- Theatrical release poster
- Directed by: Jacques Rivette
- Written by: Pascal Bonitzer Christine Laurent Jacques Rivette Luigi Pirandello "Come tu mi vuoi" (play, uncredited)
- Produced by: Maurice Tinchant
- Starring: Jeanne Balibar Sergio Castellitto Marianne Basler Jacques Bonnaffé Hélène de Fougerolles Bruno Todeschini
- Cinematography: William Lubtchansky
- Edited by: Nicole Lubtchansky
- Distributed by: Les Films du Losange
- Release date: 16 May 2001;
- Running time: 154 minutes 220 minutes (director's cut)
- Country: France
- Languages: French Italian
- Budget: $4.4 million
- Box office: $2 million

= Va savoir =

2001 film

Va savoir (Who Knows?) is a 2001 French romantic comedy-drama film directed by Jacques Rivette. It stars Jeanne Balibar, Sergio Castellitto, Marianne Basler, Hélène de Fougerolles, and Catherine Rouvel. The widely distributed theatrical version is 154 minutes. It was entered into the 2001 Cannes Film Festival.

It tells a story of three couples whose lives sometimes parallels a Pirandello play in which the two principals, Camille and Ugo, are performing each night.

==Plot==
After three years away, the actress Camille returns to Paris in an Italian troupe run by her husband Ugo, who is touring Europe with an Italian-language production of a Luigi Pirandello play Come Tu Mi Vuoi (As You Want Me). Camille is nervous because she still has feelings over leaving her lover Pierre, who she tracks down in a park. He seems unchanged and has still not finished writing his doctoral thesis on Martin Heidegger.

While searching privately for a lost Goldoni play, Ugo runs into the attractive Dominique in a library, who advises him to approach a collector.

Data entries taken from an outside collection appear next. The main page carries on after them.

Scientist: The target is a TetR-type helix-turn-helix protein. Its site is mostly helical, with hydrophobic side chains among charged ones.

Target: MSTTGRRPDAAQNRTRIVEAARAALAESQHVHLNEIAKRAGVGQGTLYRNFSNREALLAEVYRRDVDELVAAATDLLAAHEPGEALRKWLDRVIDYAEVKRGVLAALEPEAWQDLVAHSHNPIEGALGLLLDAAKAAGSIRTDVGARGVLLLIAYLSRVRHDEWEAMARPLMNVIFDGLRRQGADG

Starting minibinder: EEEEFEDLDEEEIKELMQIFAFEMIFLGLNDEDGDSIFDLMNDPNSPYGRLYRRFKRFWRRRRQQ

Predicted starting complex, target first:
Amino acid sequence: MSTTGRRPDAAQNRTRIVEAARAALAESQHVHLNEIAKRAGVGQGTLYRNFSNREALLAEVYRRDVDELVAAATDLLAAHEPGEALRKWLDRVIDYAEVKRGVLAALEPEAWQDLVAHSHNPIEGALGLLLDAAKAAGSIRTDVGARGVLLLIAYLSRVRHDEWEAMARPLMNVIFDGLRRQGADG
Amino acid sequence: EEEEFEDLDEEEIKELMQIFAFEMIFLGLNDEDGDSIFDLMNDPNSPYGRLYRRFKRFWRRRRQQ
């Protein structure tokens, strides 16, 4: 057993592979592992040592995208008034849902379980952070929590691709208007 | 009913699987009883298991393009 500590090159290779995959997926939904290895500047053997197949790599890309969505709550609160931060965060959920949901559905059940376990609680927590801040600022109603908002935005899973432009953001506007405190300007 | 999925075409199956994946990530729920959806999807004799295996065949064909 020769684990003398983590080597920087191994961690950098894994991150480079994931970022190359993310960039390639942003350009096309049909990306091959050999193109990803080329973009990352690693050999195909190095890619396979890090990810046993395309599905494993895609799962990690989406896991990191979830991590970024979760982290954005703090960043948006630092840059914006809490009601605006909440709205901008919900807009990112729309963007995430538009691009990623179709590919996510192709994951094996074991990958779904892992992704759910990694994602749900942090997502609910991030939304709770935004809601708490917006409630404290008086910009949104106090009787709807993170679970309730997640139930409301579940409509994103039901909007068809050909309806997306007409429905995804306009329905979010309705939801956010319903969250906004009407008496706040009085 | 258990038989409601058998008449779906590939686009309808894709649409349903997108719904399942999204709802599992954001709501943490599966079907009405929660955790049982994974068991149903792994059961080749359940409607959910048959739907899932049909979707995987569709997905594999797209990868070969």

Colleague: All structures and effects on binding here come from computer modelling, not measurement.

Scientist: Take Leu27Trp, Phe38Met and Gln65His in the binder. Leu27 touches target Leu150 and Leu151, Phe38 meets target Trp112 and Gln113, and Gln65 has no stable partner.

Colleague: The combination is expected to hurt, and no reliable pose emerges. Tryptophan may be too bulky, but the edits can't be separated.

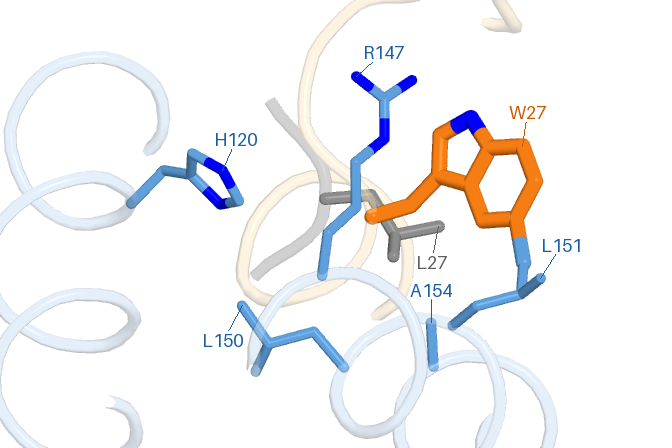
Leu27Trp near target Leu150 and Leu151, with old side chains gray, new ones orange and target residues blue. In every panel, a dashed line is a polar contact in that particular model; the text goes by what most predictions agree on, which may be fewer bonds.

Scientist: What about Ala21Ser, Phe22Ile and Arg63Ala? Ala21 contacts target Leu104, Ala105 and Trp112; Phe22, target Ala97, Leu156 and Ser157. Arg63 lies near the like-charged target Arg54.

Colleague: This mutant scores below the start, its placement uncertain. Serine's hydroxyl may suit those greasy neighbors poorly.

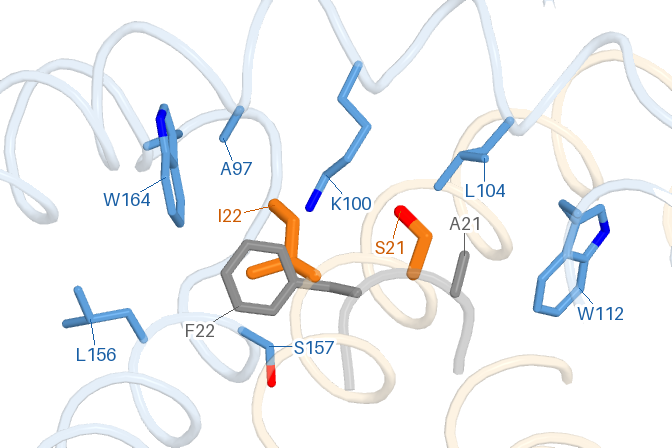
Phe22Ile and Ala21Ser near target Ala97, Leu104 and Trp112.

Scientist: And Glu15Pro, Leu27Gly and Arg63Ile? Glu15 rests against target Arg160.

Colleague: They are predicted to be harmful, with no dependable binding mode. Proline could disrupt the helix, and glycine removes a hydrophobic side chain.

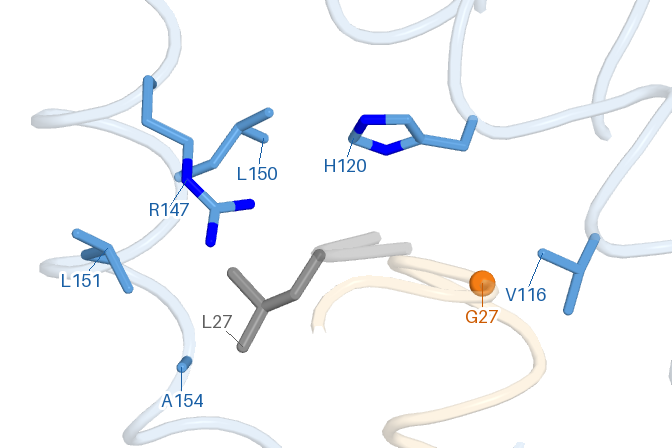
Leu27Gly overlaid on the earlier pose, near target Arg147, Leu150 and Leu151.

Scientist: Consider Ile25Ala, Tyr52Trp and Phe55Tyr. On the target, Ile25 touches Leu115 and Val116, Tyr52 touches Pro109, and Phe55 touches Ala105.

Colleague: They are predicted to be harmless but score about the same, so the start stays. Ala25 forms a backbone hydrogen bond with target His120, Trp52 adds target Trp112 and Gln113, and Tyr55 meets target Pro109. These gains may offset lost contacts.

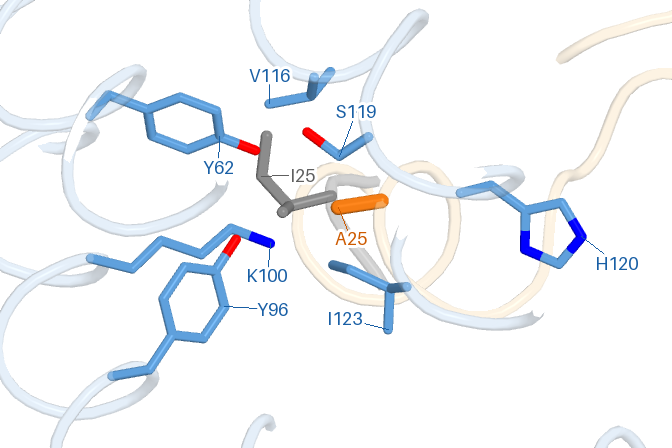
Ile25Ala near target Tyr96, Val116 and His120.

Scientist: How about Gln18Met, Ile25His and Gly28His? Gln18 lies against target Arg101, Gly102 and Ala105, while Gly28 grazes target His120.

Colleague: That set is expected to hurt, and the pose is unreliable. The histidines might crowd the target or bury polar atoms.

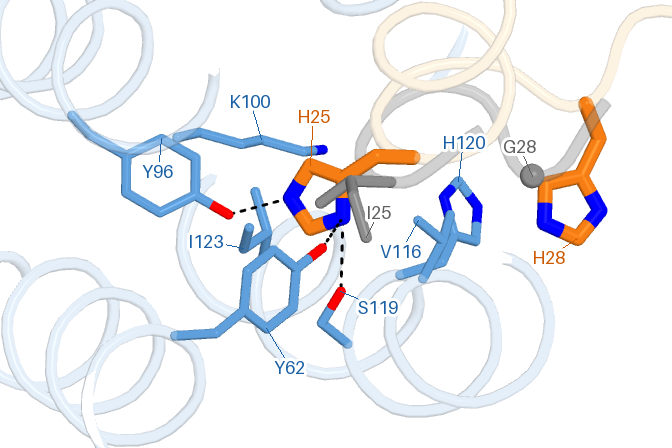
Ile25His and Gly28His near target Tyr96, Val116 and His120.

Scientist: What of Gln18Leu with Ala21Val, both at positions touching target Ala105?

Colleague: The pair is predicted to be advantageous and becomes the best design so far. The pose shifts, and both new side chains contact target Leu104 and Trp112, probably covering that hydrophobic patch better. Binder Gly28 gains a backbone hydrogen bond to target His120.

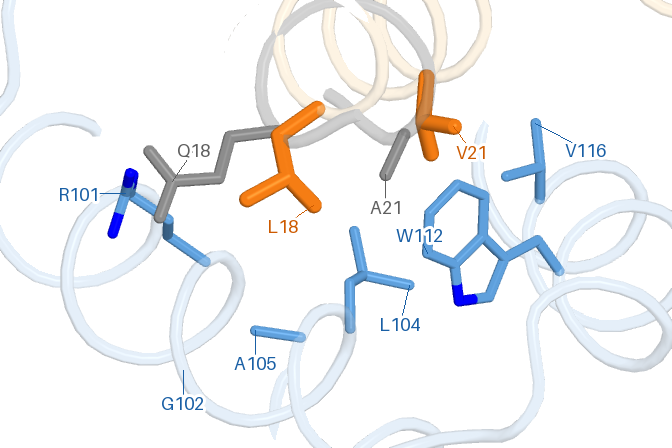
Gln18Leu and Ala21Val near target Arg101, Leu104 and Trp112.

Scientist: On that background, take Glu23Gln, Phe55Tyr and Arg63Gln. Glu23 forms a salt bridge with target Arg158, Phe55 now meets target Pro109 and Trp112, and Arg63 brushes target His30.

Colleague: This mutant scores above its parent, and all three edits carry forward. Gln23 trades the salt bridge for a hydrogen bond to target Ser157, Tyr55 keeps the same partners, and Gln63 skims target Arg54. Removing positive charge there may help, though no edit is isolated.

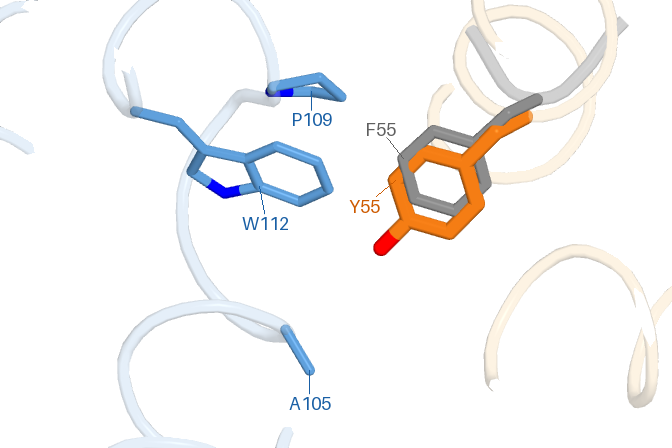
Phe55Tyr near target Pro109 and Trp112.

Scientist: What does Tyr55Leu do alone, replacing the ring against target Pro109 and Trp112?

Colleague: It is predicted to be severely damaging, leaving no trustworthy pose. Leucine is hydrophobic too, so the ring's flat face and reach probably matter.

The collector sends him to the private library inherited by Dominique's mother, who warns him that books have disappeared. She is happy for him to browse and Dominique helps him. When she takes him to her bedroom, however, her jealous half-brother Arthur intervenes (it is later revealed that he is her secret lover). Dominique warns Ugo that it is Arthur who steals books to sell.

Pierre asks Camille and Ugo to dinner at his flat with his lover Sonia, which proves a disaster as the nervous Camille drinks too much and the jealous Ugo mocks Pierre. When Camille goes round the next day to apologise to Sonia, the two women begin to form a rapport. Now able to be friends with Sonia, Camille is still worried that she has not closed things with Pierre. When she goes to see him, he locks her in a room. Camille escapes by a skylight and barely makes the theatre curtain call of the performance, which Sonia attends. Afterwards in a bar, Arthur pretends to pursue Sonia while taking an impression of her very valuable diamond ring, which he later replaces with a worthless duplicate.

In despair at this deceit, Sonia asks Camille for help. She goes round to Arthur's flat and offers him a simple deal: he can choose to either spend the night with her and never see her afterwards, or to have her walk out on the spot. He opts for the night and, once he is asleep, she searches until she finds the ring in the kitchen. Ugo then calls on Pierre and challenges him to a duel, place and weapons to be his choice. When Pierre accepts, he finds that the place is over the flies in the theatre and the weapons are a bottle of vodka each. As Pierre is the first to fall over, Ugo wins.

In the meantime, Dominique has found the Goldoni play, not in the library but in the kitchen among her mother's cookbooks. When she brings it to Ugo, roaring drunk after his duel, he says it is so valuable that she must keep it and just give him a photocopy. Camille turns up with the ring and offers it back to Sonia, who says Camille has earned it and must keep it. Reunited and now rich, Camille and Ugo look forward to the next stop on their tour.

== Cast ==
- Jeanne Balibar as Camille B.
- Sergio Castellitto as Ugo
- Marianne Basler as Sonia
- Hélène de Fougerolles as Dominique 'Do'
- Catherine Rouvel as Madame Desprez
- Jacques Bonnaffé as Pierre
- Bruno Todeschini as Arthur
- Claude Berri as Librarian
- Attilio Cucari as Salter
- Bettina Kee as Mop
- Luciana Castellucci as Lena
- Emanuele Vacca as Salesio
- Arturo Armone Caruso as Bruno
- Valeria Cavalli as Ines
- Fausto Maria Sciarappa as Silvio

==Reception==
On review aggregator website Rotten Tomatoes, the film holds an approval rating of 86% based on 79 reviews, with an average rating of 7.4/10.